Les premiers cris d'alarme reposant sur des bases scientifiques sérieuses ont été lancés à la fin des années nonante. Fruits d'âpres compromis entre les pays membres de l'Union, des plans de gestion ont alors été rédigés pour limiter les prises de plusieurs espèces: cabillaud, églefin, lieu noir… Etc. Les primes à la casse pour les embarcations de capture les plus anciennes devaient y aider. Las ! Ces mesures drastiques n'ont pas suffi à restaurer les populations menacées, surtout parce que les bateaux de pêche se sont modernisés parallèlement, augmentant les prélèvements dans un écosystème déjà fragilisé.

Le temps presse. Si le consommateur veut encore trouver du poisson dans son assiette à un prix abordable, il faut prendre le taureau par les cornes et aller plus loin que le régime de stocks et quotas pratiqués jusqu'ici. Les années 2011 et 2012 seront des années clés. L'Union doit, en effet, réviser de fond en comble sa Politique commune de la pêche (PCP) et cela, dans un contexte institutionnel totalement neuf : en vertu du Traité de Lisbonne, la plupart des décisions en matière de pêche sont désormais soumises au régime de la codécision. Comprenez : là où le Parlement devait autrefois se contenter de donner son avis, il est maintenant associé de près aux propositions de la Commission et, surtout, aux décisions du Conseil des ministres. Seule exception, et non des moindres, à ce nouveau régime : les décisions sur les captures de poissons (Totaux admissibles de captures, TAC) et les quotas. Beaucoup d'observateurs s'attendent à des foires d'empoigne sur les interprétations juridiques de la nouvelle réglementation…

Bien malin, à ce stade, celui qui peut prédire l'impact concret de celle-ci sur l'avenir des stocks de poissons. Malgré quelques ramdams médiatiques occasionnels (le thon rouge, en 2010), la pêche intéresse peu les parlementaires des Vingt-Sept. Traditionnellement, le comité chargé de la pêche au Parlement défend plutôt les intérêts du secteur industriel. De même, lorsque la Commission propose des restrictions de captures, celles-ci sont souvent revues d'une façon plus laxiste par le Conseil des ministres où des pays à forte tradition de pêche et syndicale - comme la France et l'Espagne - donnent de la voix. Ces dernières années, les choses ont un peu évolué. On a vu le Parlement s'emparer davantage du sujet, organisant ici des séminaires sur la pêche illégale, réclamant là-bas le classement d'une espèce dans la liste des espèces protégées "Cites" ou, encore, estimant que les Accords de partenariat pour la pêche (APP) conclus avec divers pays en développement (Guinée, Maroc, Mauritanie, etc.) doivent mieux tenir compte des principes démocratiques et de bonne gouvernance, de même que des conditions de travail dans le secteur (1).
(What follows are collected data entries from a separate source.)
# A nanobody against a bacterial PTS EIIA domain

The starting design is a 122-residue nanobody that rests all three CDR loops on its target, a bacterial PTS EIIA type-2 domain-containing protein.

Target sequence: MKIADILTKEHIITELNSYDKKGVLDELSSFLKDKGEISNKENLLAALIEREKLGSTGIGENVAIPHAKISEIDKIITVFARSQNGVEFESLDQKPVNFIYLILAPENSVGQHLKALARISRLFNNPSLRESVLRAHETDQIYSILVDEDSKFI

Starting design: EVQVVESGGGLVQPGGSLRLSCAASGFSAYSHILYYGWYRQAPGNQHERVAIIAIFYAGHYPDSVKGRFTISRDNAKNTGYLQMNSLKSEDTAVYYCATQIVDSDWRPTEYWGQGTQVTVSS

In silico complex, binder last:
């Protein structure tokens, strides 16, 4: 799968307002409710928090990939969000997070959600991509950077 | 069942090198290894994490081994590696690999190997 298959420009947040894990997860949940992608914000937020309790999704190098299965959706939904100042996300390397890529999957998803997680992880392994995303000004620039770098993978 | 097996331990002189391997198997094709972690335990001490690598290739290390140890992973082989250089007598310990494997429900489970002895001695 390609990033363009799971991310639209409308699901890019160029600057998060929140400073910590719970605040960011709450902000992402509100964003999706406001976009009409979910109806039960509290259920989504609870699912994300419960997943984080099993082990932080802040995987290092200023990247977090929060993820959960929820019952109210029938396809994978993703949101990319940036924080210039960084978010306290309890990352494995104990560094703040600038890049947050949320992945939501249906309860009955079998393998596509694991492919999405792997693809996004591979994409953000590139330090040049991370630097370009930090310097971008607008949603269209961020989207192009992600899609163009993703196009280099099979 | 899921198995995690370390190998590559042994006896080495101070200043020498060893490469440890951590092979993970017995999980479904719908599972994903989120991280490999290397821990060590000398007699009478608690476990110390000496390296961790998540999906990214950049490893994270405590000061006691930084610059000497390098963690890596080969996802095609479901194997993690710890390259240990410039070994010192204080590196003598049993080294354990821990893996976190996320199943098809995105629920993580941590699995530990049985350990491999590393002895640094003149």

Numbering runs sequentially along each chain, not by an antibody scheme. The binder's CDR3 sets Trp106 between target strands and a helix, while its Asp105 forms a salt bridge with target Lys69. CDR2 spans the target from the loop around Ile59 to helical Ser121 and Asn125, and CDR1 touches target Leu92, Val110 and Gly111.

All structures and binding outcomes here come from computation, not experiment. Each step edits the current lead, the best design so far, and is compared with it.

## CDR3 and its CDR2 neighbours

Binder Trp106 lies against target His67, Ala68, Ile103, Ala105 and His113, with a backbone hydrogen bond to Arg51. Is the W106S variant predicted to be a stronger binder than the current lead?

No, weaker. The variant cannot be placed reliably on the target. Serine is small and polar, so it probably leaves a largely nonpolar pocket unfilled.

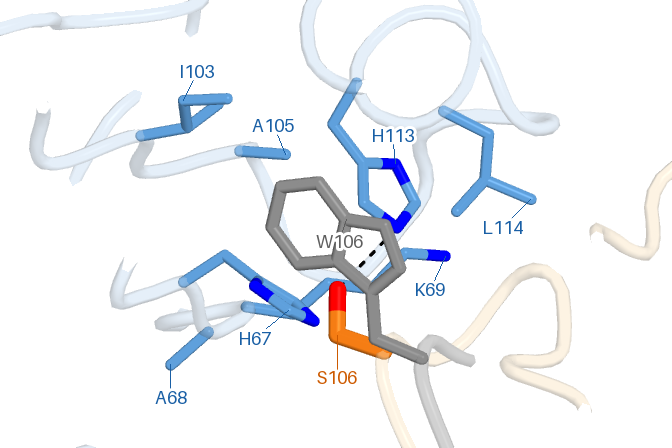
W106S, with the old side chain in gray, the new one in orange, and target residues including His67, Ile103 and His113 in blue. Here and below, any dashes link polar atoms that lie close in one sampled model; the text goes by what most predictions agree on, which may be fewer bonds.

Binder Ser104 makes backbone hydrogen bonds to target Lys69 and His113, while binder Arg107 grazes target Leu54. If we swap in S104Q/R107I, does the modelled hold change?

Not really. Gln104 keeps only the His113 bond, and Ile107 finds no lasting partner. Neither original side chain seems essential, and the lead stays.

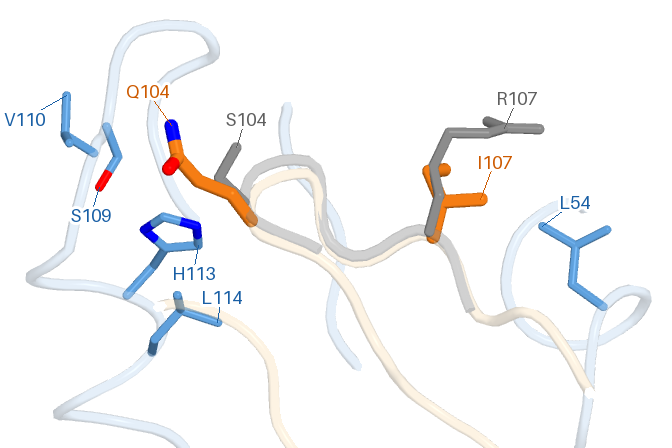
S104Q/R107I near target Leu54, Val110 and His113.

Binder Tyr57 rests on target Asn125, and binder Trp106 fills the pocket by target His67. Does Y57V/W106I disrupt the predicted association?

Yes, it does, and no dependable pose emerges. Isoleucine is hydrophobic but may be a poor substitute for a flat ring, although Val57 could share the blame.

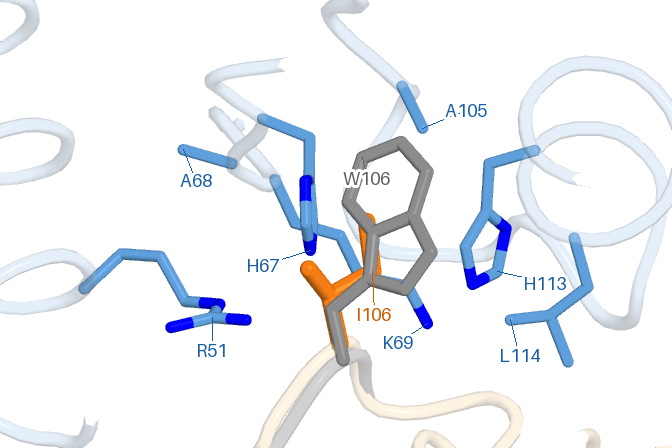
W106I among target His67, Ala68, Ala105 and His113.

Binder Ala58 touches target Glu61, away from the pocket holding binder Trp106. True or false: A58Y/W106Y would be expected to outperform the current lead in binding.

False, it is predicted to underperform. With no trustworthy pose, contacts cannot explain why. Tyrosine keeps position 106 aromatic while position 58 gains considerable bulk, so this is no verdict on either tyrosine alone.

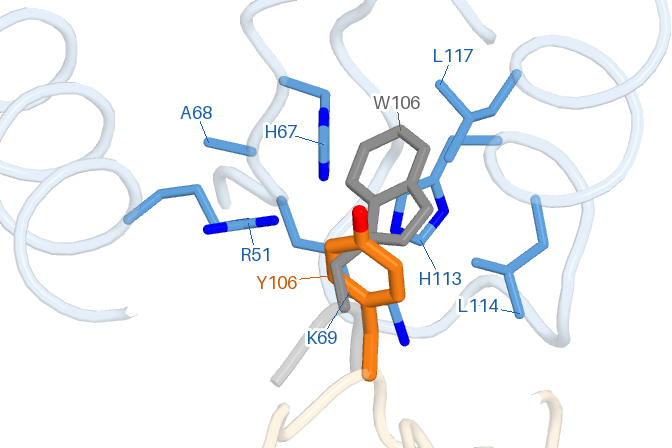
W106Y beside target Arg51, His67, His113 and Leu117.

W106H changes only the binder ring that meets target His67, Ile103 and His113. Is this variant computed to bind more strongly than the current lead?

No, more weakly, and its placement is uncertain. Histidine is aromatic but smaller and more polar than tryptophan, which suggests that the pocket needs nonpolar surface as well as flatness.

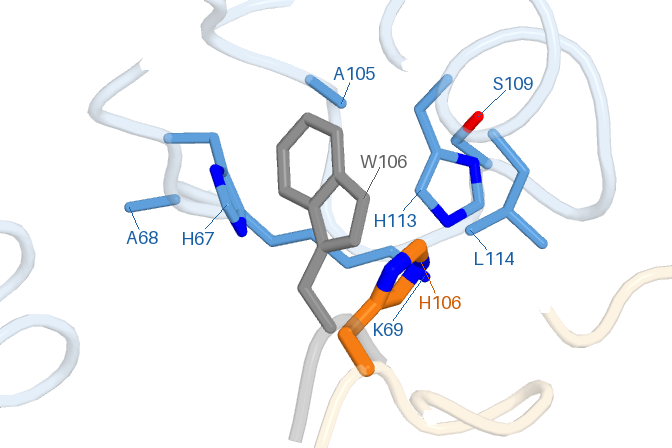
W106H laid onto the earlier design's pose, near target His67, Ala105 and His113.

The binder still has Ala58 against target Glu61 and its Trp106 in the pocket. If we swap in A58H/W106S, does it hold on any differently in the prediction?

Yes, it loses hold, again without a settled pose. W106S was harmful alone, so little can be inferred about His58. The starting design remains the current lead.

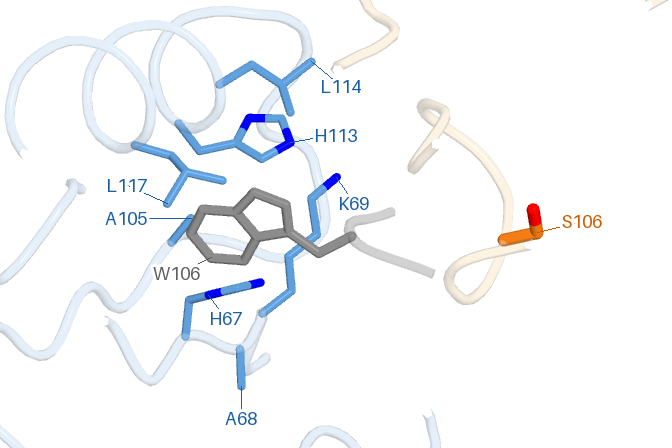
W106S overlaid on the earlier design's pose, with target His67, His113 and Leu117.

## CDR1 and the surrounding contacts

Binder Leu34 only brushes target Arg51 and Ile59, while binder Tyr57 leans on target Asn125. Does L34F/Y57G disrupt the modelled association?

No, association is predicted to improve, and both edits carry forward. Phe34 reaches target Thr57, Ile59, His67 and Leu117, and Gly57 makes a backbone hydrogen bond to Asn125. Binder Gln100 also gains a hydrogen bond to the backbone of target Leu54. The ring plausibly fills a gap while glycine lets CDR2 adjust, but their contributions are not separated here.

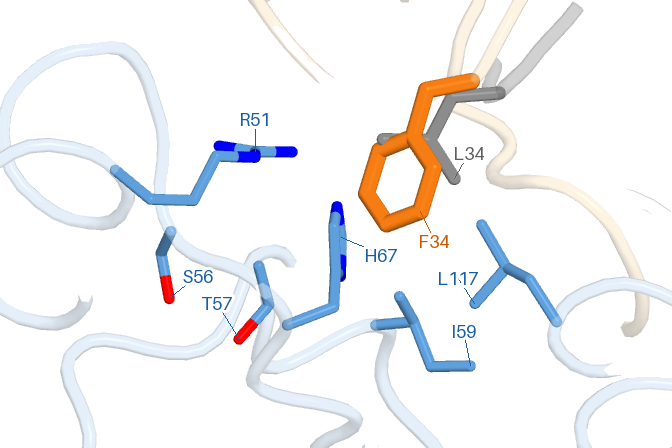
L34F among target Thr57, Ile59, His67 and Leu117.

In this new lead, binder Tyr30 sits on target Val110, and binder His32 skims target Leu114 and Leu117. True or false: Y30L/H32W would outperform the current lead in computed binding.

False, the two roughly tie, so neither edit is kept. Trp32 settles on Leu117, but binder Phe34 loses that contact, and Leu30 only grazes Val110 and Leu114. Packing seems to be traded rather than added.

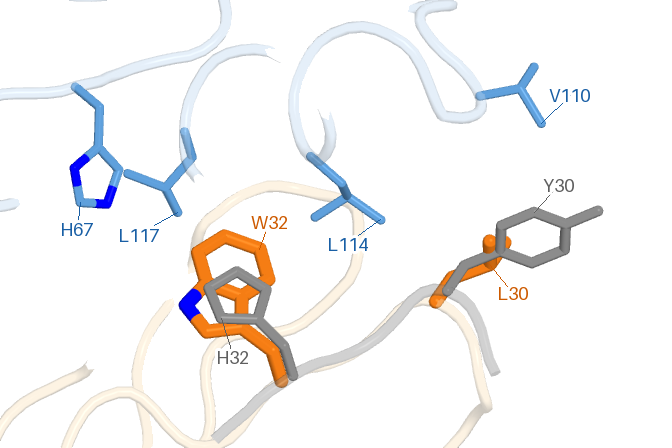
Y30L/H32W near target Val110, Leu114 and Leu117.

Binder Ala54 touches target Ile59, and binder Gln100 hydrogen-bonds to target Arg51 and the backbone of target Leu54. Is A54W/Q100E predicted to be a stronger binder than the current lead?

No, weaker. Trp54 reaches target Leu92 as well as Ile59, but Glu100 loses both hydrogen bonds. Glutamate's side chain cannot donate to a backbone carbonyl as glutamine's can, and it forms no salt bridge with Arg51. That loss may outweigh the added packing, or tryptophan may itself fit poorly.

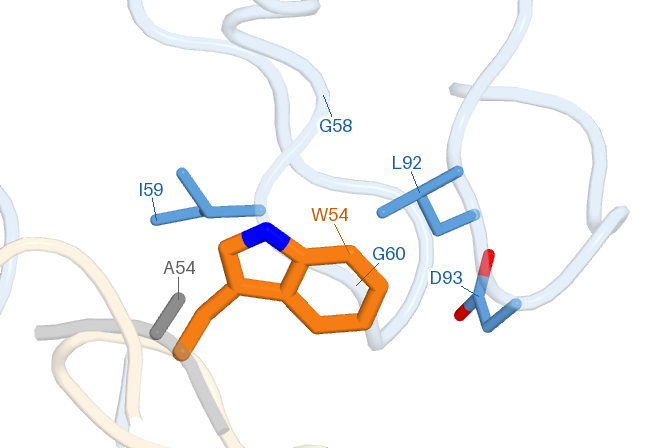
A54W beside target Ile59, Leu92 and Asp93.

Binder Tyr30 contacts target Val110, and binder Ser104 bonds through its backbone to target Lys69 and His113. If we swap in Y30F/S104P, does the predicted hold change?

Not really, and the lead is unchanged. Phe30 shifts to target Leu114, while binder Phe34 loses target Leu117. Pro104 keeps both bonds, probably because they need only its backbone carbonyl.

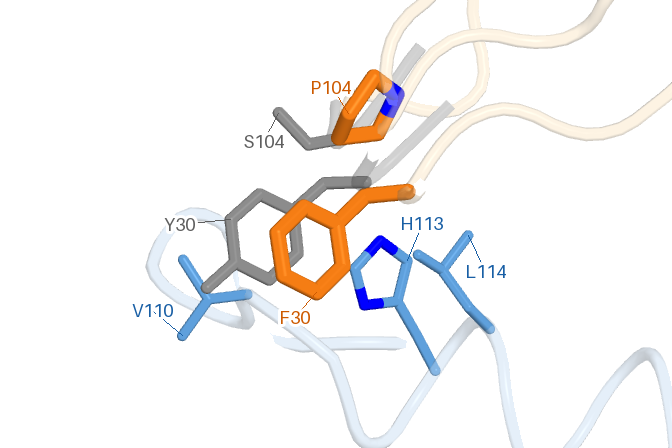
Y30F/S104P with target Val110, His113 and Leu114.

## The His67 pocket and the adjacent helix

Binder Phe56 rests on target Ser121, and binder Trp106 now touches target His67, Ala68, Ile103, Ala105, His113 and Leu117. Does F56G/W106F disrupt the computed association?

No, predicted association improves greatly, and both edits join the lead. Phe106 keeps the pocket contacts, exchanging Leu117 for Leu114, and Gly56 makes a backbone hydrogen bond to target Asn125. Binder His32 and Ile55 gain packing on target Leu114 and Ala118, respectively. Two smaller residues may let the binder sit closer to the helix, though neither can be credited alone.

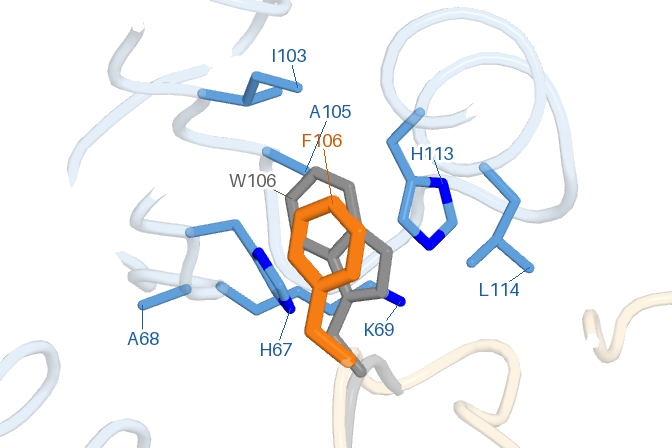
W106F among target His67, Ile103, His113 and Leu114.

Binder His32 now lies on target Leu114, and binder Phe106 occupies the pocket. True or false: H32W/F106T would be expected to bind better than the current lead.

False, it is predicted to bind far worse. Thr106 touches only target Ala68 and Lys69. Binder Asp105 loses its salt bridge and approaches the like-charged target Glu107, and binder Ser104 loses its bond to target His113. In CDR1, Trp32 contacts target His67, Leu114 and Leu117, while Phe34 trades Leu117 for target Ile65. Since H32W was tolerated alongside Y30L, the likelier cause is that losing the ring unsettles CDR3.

Sans nul doute, l'actuelle demande d'adhésion à l'Union de l'Islande, pays à forte tradition de pêche, permettra de voir clair dans le positionnement de chacun. La pêche à la baleine (qui continue à y être pratiquée à des fins "scientifiques") et, surtout, celle du maquereau (dont ce pays a récemment augmenté les prises autorisées), sont des points délicats. Ce genre de négociations permettra de voir, in fine, jusqu'où les conceptions de chaque organe décisionnel sont ouvertes aux recommandations scientifiques sur l'évolution des dynamiques de poissons. Celles-là même qui irritent tant les pêcheurs.

(1)Environ 60 % des poissons consommés dans l'Union sont importés, essentiellement via une bonne quinzaine d'APP conclus avec des pays africains.